══ Input records ══

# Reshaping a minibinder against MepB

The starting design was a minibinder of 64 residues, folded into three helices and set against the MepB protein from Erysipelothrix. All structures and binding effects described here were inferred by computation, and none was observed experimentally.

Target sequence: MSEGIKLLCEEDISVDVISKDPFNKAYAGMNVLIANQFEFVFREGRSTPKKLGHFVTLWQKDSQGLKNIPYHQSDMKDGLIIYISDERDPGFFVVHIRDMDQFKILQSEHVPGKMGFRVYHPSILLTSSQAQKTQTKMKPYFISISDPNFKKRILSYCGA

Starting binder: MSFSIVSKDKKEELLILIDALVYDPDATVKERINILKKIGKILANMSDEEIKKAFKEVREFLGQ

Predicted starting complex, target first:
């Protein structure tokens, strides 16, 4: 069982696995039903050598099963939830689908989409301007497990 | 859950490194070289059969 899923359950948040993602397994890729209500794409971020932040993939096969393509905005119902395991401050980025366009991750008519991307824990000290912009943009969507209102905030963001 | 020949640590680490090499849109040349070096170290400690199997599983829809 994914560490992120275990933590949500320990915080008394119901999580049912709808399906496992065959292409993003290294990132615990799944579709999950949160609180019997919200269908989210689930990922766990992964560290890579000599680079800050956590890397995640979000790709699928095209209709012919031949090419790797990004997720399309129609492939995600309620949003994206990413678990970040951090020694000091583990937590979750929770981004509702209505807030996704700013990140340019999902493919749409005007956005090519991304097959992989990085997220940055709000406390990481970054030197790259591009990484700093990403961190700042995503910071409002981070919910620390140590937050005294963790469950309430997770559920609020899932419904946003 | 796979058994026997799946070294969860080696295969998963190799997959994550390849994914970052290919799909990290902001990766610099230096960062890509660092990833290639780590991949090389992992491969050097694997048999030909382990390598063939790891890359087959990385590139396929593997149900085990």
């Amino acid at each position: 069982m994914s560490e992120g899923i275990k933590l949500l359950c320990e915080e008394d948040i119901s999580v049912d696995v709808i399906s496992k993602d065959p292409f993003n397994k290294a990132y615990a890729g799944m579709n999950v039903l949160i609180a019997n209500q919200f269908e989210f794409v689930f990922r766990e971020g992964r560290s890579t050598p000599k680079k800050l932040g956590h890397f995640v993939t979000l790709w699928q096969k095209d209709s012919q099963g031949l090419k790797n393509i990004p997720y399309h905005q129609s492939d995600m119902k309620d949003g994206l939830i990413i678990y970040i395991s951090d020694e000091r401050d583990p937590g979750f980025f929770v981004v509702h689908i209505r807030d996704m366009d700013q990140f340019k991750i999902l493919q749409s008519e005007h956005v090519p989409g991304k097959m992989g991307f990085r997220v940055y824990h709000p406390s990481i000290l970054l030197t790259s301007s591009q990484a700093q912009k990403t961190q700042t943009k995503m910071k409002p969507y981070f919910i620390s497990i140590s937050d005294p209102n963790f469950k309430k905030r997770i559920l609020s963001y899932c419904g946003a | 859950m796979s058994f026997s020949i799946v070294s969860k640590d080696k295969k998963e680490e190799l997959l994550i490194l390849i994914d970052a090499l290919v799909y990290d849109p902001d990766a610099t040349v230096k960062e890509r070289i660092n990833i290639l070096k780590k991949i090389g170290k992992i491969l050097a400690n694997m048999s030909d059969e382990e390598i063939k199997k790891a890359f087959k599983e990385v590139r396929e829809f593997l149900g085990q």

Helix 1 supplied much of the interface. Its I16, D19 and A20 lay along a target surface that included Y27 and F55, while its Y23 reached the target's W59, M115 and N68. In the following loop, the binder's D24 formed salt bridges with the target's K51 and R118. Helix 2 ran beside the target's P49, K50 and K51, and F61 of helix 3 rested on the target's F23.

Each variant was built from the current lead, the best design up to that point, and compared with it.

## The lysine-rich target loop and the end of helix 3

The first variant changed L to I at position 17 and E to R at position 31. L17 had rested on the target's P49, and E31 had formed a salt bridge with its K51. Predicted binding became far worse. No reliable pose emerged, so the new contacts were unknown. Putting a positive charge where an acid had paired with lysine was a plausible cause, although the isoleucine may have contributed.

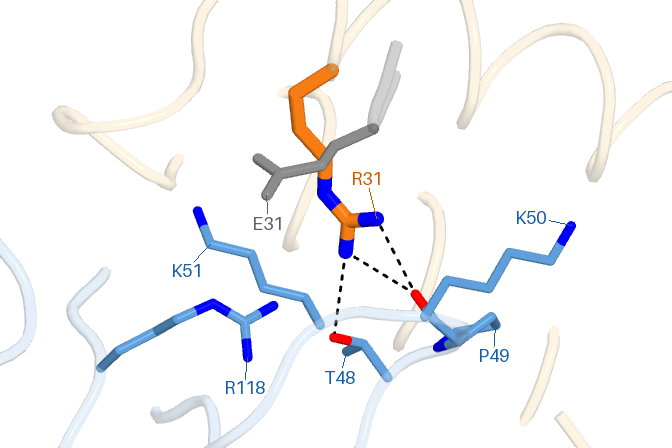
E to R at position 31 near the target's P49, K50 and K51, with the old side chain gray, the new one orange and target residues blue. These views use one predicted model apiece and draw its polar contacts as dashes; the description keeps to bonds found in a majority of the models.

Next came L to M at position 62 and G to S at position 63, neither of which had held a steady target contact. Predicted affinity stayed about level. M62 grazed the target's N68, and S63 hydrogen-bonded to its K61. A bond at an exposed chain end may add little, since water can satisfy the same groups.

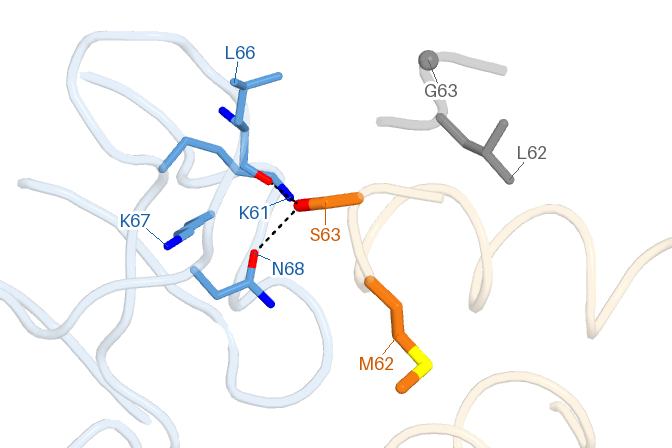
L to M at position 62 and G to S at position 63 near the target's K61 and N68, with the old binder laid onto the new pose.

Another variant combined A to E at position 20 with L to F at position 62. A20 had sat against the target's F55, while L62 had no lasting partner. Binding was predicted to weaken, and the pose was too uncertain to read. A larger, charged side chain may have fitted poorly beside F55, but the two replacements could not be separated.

═══

__Task to carry out__
Through the line that holds "Predicted starting complex, target", repeat the material above exactly, starting at its first line.

__Response__
# Reshaping a minibinder against MepB

The starting design was a minibinder of 64 residues, folded into three helices and set against the MepB protein from Erysipelothrix. All structures and binding effects described here were inferred by computation, and none was observed experimentally.

Target sequence: MSEGIKLLCEEDISVDVISKDPFNKAYAGMNVLIANQFEFVFREGRSTPKKLGHFVTLWQKDSQGLKNIPYHQSDMKDGLIIYISDERDPGFFVVHIRDMDQFKILQSEHVPGKMGFRVYHPSILLTSSQAQKTQTKMKPYFISISDPNFKKRILSYCGA

Starting binder: MSFSIVSKDKKEELLILIDALVYDPDATVKERINILKKIGKILANMSDEEIKKAFKEVREFLGQ

Predicted starting complex, target first:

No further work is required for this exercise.